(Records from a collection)
★ ★ ★ ★ ★ ★ ★

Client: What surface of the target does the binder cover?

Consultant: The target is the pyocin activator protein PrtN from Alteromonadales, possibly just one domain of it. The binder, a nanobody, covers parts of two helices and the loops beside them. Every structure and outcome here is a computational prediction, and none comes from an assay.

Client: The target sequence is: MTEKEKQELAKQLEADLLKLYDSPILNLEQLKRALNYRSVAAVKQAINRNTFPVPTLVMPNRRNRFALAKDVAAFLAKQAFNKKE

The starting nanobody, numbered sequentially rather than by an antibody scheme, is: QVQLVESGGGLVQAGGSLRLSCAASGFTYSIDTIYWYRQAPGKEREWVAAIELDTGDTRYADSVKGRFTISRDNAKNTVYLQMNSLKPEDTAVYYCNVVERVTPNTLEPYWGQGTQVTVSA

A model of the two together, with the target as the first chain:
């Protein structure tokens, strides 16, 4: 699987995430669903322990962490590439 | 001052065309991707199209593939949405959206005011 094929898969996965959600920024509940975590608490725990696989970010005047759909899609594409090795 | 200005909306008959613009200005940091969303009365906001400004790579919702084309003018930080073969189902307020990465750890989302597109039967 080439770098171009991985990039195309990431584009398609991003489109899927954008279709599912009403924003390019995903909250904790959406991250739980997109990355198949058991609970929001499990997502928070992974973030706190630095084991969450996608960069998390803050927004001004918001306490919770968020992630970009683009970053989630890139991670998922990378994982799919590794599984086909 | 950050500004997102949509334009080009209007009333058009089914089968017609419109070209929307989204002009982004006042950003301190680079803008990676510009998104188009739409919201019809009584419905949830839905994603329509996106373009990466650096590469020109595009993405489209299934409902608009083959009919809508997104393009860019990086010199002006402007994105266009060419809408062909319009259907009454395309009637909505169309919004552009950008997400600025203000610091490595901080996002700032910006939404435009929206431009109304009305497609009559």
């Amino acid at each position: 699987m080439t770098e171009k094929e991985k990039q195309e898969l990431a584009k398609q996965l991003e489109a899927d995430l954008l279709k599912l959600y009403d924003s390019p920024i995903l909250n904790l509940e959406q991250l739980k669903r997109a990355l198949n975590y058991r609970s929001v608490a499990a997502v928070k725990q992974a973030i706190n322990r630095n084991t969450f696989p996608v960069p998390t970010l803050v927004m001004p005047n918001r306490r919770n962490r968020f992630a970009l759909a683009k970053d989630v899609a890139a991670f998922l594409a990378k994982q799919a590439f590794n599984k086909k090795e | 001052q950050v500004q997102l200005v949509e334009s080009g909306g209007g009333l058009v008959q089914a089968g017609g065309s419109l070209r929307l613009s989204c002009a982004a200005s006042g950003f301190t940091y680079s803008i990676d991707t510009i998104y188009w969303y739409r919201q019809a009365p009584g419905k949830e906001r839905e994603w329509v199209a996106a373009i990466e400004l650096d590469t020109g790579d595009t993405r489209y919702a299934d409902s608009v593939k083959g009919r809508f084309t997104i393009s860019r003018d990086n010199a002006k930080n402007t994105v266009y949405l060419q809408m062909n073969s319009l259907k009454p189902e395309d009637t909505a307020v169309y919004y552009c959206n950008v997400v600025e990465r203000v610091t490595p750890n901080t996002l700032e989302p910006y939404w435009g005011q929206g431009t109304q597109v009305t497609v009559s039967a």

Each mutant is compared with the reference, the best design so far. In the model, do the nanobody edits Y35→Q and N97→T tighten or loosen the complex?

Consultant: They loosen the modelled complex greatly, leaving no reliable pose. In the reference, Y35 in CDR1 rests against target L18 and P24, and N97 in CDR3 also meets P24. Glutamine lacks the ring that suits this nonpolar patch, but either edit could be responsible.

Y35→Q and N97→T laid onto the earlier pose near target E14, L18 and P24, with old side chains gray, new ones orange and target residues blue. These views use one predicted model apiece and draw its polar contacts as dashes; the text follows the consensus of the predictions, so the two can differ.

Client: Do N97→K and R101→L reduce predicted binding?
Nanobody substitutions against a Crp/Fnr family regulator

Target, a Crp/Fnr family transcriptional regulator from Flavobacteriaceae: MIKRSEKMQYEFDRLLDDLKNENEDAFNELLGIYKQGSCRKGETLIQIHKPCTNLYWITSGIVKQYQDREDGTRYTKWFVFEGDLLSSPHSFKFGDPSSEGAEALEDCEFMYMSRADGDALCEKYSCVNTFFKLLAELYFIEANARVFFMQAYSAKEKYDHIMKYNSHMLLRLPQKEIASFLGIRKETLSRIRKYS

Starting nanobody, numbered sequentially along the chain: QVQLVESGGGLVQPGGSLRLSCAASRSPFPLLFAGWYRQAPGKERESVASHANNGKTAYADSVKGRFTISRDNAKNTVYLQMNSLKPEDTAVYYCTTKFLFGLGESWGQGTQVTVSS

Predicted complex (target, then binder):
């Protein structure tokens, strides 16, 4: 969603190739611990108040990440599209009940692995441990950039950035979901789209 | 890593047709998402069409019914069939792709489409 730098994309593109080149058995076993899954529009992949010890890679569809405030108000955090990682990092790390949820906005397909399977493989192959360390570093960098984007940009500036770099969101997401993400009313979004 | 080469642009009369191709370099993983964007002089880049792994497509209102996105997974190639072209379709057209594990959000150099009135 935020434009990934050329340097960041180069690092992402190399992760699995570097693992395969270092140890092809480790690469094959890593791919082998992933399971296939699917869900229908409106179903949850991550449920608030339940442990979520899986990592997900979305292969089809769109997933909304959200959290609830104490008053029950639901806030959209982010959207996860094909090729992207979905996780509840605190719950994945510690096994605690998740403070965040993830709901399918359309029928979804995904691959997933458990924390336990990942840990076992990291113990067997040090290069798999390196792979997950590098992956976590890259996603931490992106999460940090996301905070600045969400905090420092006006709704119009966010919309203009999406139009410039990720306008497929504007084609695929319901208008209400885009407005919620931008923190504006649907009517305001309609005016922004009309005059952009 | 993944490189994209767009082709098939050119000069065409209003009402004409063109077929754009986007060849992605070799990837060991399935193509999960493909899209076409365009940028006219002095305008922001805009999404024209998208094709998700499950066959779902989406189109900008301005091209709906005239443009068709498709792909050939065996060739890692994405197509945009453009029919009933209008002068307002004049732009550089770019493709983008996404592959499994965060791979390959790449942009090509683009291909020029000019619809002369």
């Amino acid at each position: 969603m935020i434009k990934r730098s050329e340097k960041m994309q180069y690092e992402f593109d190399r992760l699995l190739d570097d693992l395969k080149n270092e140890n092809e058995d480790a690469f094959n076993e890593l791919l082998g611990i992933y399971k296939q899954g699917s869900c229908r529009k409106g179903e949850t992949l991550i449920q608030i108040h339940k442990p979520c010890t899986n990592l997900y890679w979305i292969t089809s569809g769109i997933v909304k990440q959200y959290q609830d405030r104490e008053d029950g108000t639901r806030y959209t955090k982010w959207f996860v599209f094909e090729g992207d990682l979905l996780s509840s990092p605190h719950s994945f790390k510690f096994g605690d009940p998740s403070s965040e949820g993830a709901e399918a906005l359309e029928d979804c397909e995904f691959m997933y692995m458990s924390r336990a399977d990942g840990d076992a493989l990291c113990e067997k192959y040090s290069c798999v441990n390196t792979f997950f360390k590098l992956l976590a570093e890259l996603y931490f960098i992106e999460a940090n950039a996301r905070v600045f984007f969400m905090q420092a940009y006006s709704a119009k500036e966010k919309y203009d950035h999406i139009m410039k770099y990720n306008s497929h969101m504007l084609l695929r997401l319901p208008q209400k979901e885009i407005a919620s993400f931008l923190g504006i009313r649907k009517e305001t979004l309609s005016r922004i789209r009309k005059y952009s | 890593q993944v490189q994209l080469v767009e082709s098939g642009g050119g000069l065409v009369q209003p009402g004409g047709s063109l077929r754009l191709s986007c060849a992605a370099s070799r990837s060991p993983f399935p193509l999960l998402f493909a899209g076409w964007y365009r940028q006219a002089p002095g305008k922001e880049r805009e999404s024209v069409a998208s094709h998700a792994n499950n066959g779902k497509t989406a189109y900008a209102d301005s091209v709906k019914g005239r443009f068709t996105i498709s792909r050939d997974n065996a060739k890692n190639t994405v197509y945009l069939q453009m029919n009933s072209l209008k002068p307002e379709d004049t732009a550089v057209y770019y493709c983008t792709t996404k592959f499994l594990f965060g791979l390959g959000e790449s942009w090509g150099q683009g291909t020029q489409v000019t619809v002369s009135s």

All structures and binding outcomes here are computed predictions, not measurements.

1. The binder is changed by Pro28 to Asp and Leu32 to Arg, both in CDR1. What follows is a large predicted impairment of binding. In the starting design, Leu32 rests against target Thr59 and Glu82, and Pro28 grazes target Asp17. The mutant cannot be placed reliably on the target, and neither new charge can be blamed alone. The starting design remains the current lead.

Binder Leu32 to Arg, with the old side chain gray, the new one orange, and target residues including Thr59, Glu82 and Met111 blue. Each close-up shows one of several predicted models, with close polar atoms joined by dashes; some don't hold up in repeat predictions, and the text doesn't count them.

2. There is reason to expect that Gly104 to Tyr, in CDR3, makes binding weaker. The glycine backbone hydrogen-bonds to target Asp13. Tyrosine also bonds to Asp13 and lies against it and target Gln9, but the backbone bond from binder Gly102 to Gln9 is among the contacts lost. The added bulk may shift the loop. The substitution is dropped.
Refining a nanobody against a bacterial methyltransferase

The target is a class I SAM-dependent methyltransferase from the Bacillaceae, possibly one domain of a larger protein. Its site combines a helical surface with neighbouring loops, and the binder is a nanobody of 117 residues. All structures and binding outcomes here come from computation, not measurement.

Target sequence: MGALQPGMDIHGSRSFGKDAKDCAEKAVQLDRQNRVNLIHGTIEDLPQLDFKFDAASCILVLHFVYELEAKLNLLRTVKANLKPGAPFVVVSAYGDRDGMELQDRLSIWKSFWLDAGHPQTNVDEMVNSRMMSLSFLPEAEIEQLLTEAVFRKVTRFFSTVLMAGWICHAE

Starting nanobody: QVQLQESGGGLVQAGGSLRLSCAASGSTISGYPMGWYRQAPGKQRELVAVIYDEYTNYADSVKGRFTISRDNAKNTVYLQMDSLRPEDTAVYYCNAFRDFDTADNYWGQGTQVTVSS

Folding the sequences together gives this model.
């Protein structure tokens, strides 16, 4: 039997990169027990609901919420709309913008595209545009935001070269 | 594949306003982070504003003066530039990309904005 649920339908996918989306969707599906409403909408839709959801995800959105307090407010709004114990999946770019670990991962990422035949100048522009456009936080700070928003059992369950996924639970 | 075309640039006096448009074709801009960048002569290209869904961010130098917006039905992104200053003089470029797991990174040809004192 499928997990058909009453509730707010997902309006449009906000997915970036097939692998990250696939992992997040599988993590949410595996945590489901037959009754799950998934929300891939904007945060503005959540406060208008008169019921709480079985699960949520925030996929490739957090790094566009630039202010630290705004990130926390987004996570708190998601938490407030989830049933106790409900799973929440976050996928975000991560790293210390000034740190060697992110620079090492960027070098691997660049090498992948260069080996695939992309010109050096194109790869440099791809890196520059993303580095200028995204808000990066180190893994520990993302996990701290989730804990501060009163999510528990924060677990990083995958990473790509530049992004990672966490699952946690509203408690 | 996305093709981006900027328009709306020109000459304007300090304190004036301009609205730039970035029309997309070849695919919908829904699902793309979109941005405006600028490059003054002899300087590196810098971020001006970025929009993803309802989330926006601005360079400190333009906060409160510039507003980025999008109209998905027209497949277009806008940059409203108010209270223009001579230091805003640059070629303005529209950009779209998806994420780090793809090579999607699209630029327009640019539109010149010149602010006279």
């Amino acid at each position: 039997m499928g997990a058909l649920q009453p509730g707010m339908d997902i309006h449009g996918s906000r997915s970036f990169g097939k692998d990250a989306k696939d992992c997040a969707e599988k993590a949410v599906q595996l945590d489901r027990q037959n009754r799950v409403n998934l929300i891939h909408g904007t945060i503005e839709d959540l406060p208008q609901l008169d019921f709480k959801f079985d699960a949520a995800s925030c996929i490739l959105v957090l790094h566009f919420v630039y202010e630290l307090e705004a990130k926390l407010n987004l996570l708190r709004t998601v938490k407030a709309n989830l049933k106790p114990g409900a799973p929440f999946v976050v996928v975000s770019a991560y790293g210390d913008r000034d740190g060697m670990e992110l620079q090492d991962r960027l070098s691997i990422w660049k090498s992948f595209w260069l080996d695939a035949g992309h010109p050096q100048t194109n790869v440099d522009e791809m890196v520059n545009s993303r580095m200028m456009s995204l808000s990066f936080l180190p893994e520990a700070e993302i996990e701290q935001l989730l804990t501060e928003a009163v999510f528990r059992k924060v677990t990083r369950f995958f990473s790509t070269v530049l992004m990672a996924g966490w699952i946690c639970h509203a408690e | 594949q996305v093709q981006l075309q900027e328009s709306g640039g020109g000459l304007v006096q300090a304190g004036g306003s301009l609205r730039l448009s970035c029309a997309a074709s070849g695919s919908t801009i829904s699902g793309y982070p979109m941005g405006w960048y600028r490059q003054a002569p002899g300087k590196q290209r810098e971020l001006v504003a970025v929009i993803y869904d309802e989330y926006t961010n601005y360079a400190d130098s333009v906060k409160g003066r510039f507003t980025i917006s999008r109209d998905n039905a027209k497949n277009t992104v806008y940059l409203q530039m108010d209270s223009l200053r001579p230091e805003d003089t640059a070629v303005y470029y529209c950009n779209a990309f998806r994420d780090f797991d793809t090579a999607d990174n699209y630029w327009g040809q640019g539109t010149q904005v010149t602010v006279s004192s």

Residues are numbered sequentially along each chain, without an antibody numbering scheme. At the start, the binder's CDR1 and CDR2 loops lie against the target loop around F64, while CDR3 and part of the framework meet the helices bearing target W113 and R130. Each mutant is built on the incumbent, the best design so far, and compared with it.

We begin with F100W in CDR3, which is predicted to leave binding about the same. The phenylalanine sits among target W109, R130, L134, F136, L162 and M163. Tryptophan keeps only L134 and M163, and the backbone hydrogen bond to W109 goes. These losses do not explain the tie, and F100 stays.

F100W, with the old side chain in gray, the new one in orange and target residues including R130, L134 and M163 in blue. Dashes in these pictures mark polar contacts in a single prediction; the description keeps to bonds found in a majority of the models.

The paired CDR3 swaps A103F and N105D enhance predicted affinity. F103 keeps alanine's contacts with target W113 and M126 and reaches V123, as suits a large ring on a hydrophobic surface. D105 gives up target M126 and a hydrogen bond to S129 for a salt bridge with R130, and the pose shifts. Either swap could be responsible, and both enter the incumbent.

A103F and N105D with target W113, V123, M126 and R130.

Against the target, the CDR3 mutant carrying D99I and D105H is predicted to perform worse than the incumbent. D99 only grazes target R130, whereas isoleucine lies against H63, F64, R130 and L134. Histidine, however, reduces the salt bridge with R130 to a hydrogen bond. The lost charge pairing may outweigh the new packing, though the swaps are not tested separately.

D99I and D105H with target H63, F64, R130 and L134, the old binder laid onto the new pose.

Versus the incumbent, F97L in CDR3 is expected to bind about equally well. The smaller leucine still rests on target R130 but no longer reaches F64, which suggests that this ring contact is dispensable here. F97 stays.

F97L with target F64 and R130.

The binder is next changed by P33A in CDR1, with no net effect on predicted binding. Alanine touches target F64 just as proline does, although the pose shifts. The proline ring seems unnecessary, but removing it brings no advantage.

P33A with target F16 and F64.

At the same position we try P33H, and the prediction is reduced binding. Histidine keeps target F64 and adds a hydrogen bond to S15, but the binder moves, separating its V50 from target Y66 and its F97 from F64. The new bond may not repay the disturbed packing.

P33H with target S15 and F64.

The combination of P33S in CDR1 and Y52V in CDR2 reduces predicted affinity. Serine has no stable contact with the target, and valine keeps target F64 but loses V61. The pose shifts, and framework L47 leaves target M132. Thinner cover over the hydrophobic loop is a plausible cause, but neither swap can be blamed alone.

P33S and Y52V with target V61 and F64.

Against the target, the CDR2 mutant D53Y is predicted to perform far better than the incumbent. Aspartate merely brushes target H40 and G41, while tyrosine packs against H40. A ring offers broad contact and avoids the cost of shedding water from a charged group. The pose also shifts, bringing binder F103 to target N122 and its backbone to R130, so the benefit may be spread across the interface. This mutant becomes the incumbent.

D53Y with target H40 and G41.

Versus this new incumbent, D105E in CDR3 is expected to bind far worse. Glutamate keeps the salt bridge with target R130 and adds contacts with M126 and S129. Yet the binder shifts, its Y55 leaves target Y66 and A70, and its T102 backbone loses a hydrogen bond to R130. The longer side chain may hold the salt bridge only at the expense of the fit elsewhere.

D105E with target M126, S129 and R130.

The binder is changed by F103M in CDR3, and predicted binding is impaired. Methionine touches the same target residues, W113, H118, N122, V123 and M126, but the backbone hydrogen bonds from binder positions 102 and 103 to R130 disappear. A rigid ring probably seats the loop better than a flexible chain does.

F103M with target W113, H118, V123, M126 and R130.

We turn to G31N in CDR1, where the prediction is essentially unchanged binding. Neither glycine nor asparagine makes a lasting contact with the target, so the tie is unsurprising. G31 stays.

★ ★ ★ ★ ★ ★ ★

- [To do] Give back, word for word, only the lines above from the line holding "D105E with target M126, S129 and R130." to the line holding "F103M with target", both included.

- [Answer space]
D105E with target M126, S129 and R130.

The binder is changed by F103M in CDR3, and predicted binding is impaired. Methionine touches the same target residues, W113, H118, N122, V123 and M126, but the backbone hydrogen bonds from binder positions 102 and 103 to R130 disappear. A rigid ring probably seats the loop better than a flexible chain does.

F103M with target W113, H118, V123, M126 and R130.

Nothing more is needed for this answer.